▶ _What you should do_
Repeat the records exactly. Leave out the pictures.

-------- Data records

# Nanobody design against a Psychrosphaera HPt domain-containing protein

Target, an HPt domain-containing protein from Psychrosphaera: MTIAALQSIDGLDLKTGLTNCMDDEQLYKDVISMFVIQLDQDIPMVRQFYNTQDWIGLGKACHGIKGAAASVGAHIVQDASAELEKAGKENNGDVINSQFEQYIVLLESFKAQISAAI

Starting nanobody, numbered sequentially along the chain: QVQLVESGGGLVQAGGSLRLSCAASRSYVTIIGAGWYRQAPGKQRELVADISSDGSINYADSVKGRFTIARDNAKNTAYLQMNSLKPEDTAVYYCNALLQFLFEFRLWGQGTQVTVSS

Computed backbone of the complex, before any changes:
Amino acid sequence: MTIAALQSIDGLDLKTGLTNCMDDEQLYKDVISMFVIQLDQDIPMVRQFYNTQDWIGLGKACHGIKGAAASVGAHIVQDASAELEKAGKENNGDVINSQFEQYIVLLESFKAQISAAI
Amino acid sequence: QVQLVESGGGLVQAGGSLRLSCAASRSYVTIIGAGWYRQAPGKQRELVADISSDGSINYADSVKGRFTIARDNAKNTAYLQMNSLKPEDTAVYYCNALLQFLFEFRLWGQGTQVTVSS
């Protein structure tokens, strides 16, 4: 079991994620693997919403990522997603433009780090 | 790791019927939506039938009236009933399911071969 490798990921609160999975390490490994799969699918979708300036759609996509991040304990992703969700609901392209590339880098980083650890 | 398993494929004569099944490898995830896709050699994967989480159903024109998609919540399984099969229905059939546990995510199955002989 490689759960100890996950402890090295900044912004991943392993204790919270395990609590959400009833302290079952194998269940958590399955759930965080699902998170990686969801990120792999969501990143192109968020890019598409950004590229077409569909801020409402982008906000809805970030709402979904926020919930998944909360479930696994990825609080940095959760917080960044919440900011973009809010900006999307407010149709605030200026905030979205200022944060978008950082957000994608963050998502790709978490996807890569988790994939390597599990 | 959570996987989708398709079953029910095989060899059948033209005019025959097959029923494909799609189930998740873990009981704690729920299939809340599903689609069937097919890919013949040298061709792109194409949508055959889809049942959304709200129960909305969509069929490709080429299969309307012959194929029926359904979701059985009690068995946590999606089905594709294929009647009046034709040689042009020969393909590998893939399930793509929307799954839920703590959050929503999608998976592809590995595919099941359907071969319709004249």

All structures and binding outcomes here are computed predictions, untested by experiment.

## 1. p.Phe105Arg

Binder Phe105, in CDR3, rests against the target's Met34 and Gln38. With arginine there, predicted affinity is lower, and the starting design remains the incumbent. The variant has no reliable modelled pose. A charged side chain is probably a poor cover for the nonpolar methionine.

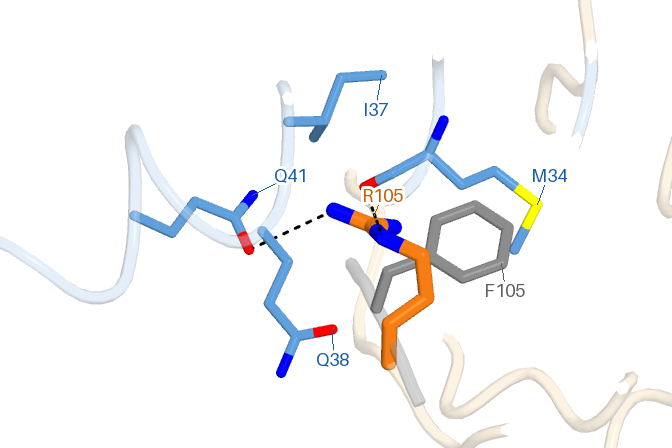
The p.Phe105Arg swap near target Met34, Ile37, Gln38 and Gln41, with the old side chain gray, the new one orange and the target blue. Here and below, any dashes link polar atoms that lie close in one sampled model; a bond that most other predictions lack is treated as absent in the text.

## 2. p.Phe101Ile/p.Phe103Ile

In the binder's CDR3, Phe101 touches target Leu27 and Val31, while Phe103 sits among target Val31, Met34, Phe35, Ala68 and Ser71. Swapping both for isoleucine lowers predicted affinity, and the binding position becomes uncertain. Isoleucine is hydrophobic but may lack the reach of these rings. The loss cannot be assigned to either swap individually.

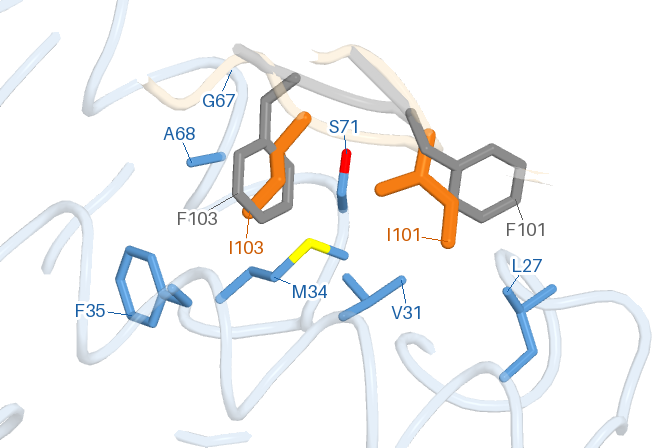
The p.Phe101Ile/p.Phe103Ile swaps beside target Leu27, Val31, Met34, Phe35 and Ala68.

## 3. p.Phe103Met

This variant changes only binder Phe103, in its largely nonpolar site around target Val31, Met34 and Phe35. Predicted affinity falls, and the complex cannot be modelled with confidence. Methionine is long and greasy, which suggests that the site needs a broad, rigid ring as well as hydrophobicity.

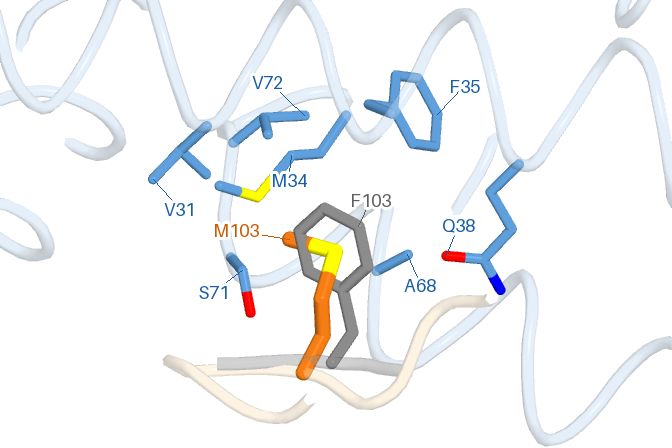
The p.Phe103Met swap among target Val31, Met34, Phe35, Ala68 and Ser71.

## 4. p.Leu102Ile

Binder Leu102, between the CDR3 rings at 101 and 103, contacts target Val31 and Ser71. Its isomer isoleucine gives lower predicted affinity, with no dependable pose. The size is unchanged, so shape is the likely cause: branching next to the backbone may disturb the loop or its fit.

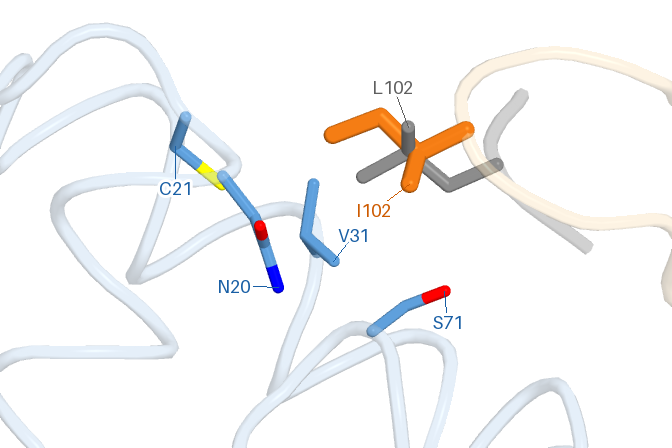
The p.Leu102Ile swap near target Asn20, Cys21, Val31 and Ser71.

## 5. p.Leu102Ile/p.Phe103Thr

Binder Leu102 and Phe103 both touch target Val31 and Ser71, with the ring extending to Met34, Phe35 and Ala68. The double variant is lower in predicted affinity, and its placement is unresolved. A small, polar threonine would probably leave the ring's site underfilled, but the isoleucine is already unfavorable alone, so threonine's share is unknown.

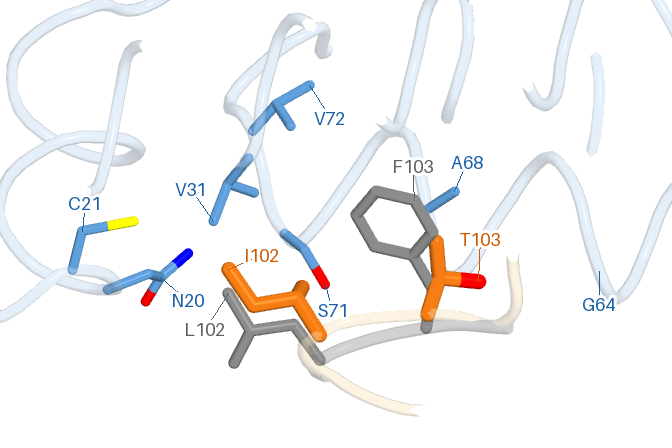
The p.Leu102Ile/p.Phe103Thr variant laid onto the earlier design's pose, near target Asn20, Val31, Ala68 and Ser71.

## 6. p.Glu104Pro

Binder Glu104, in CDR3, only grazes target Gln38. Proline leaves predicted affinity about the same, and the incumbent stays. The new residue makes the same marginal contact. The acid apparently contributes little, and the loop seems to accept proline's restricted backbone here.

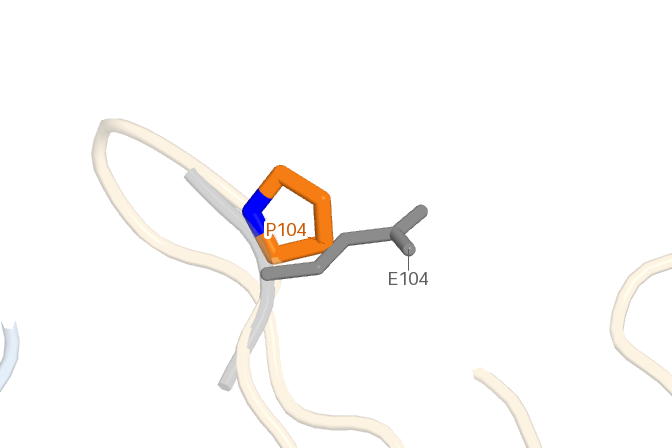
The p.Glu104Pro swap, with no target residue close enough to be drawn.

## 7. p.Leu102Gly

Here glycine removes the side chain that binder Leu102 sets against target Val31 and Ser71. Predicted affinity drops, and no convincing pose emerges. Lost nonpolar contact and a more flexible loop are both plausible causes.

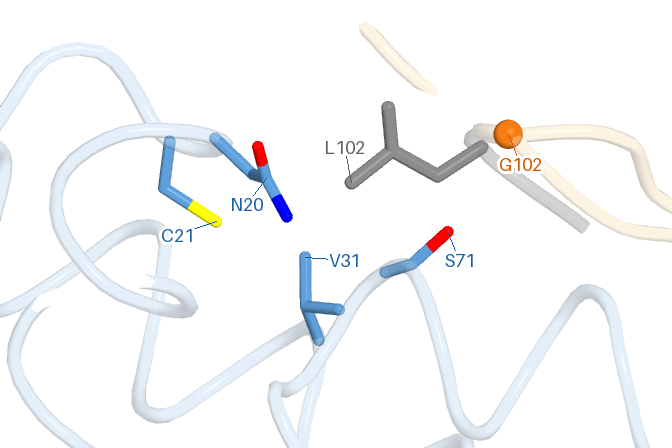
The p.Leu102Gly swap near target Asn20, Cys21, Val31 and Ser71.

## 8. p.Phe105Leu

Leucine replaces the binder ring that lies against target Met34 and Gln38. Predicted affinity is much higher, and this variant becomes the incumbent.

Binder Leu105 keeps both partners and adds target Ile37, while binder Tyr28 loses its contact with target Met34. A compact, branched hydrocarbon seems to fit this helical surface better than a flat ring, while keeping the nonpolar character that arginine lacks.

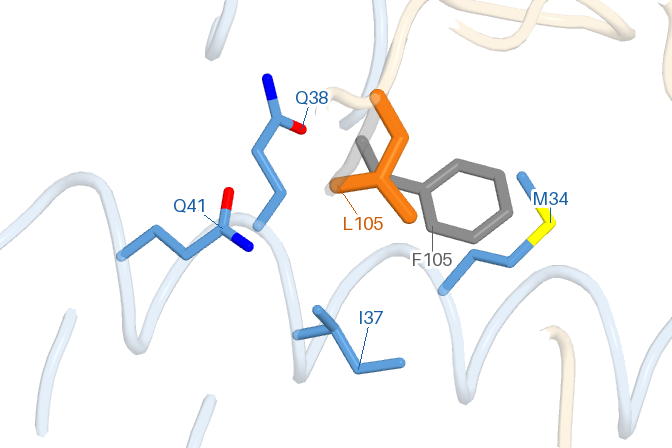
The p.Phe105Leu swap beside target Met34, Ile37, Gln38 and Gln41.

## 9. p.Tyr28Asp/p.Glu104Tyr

----------------

▶ _Answer space_
# Nanobody design against a Psychrosphaera HPt domain-containing protein

Target, an HPt domain-containing protein from Psychrosphaera: MTIAALQSIDGLDLKTGLTNCMDDEQLYKDVISMFVIQLDQDIPMVRQFYNTQDWIGLGKACHGIKGAAASVGAHIVQDASAELEKAGKENNGDVINSQFEQYIVLLESFKAQISAAI

Starting nanobody, numbered sequentially along the chain: QVQLVESGGGLVQAGGSLRLSCAASRSYVTIIGAGWYRQAPGKQRELVADISSDGSINYADSVKGRFTIARDNAKNTAYLQMNSLKPEDTAVYYCNALLQFLFEFRLWGQGTQVTVSS

Computed backbone of the complex, before any changes:
Amino acid sequence: MTIAALQSIDGLDLKTGLTNCMDDEQLYKDVISMFVIQLDQDIPMVRQFYNTQDWIGLGKACHGIKGAAASVGAHIVQDASAELEKAGKENNGDVINSQFEQYIVLLESFKAQISAAI
Amino acid sequence: QVQLVESGGGLVQAGGSLRLSCAASRSYVTIIGAGWYRQAPGKQRELVADISSDGSINYADSVKGRFTIARDNAKNTAYLQMNSLKPEDTAVYYCNALLQFLFEFRLWGQGTQVTVSS
């Protein structure tokens, strides 16, 4: 079991994620693997919403990522997603433009780090 | 790791019927939506039938009236009933399911071969 490798990921609160999975390490490994799969699918979708300036759609996509991040304990992703969700609901392209590339880098980083650890 | 398993494929004569099944490898995830896709050699994967989480159903024109998609919540399984099969229905059939546990995510199955002989 490689759960100890996950402890090295900044912004991943392993204790919270395990609590959400009833302290079952194998269940958590399955759930965080699902998170990686969801990120792999969501990143192109968020890019598409950004590229077409569909801020409402982008906000809805970030709402979904926020919930998944909360479930696994990825609080940095959760917080960044919440900011973009809010900006999307407010149709605030200026905030979205200022944060978008950082957000994608963050998502790709978490996807890569988790994939390597599990 | 959570996987989708398709079953029910095989060899059948033209005019025959097959029923494909799609189930998740873990009981704690729920299939809340599903689609069937097919890919013949040298061709792109194409949508055959889809049942959304709200129960909305969509069929490709080429299969309307012959194929029926359904979701059985009690068995946590999606089905594709294929009647009046034709040689042009020969393909590998893939399930793509929307799954839920703590959050929503999608998976592809590995595919099941359907071969319709004249």

All structures and binding outcomes here are computed predictions, untested by experiment.

## 1. p.Phe105Arg

Binder Phe105, in CDR3, rests against the target's Met34 and Gln38. With arginine there, predicted affinity is lower, and the starting design remains the incumbent. The variant has no reliable modelled pose. A charged side chain is probably a poor cover for the nonpolar methionine.

The p.Phe105Arg swap near target Met34, Ile37, Gln38 and Gln41, with the old side chain gray, the new one orange and the target blue. Here and below, any dashes link polar atoms that lie close in one sampled model; a bond that most other predictions lack is treated as absent in the text.

## 2. p.Phe101Ile/p.Phe103Ile

In the binder's CDR3, Phe101 touches target Leu27 and Val31, while Phe103 sits among target Val31, Met34, Phe35, Ala68 and Ser71. Swapping both for isoleucine lowers predicted affinity, and the binding position becomes uncertain. Isoleucine is hydrophobic but may lack the reach of these rings. The loss cannot be assigned to either swap individually.

The p.Phe101Ile/p.Phe103Ile swaps beside target Leu27, Val31, Met34, Phe35 and Ala68.

## 3. p.Phe103Met

This variant changes only binder Phe103, in its largely nonpolar site around target Val31, Met34 and Phe35. Predicted affinity falls, and the complex cannot be modelled with confidence. Methionine is long and greasy, which suggests that the site needs a broad, rigid ring as well as hydrophobicity.

The p.Phe103Met swap among target Val31, Met34, Phe35, Ala68 and Ser71.

## 4. p.Leu102Ile

Binder Leu102, between the CDR3 rings at 101 and 103, contacts target Val31 and Ser71. Its isomer isoleucine gives lower predicted affinity, with no dependable pose. The size is unchanged, so shape is the likely cause: branching next to the backbone may disturb the loop or its fit.

The p.Leu102Ile swap near target Asn20, Cys21, Val31 and Ser71.

## 5. p.Leu102Ile/p.Phe103Thr

Binder Leu102 and Phe103 both touch target Val31 and Ser71, with the ring extending to Met34, Phe35 and Ala68. The double variant is lower in predicted affinity, and its placement is unresolved. A small, polar threonine would probably leave the ring's site underfilled, but the isoleucine is already unfavorable alone, so threonine's share is unknown.

The p.Leu102Ile/p.Phe103Thr variant laid onto the earlier design's pose, near target Asn20, Val31, Ala68 and Ser71.

## 6. p.Glu104Pro

Binder Glu104, in CDR3, only grazes target Gln38. Proline leaves predicted affinity about the same, and the incumbent stays. The new residue makes the same marginal contact. The acid apparently contributes little, and the loop seems to accept proline's restricted backbone here.

The p.Glu104Pro swap, with no target residue close enough to be drawn.

## 7. p.Leu102Gly

Here glycine removes the side chain that binder Leu102 sets against target Val31 and Ser71. Predicted affinity drops, and no convincing pose emerges. Lost nonpolar contact and a more flexible loop are both plausible causes.

The p.Leu102Gly swap near target Asn20, Cys21, Val31 and Ser71.

## 8. p.Phe105Leu

Leucine replaces the binder ring that lies against target Met34 and Gln38. Predicted affinity is much higher, and this variant becomes the incumbent.

Binder Leu105 keeps both partners and adds target Ile37, while binder Tyr28 loses its contact with target Met34. A compact, branched hydrocarbon seems to fit this helical surface better than a flat ring, while keeping the nonpolar character that arginine lacks.

The p.Phe105Leu swap beside target Met34, Ile37, Gln38 and Gln41.

## 9. p.Tyr28Asp/p.Glu104Tyr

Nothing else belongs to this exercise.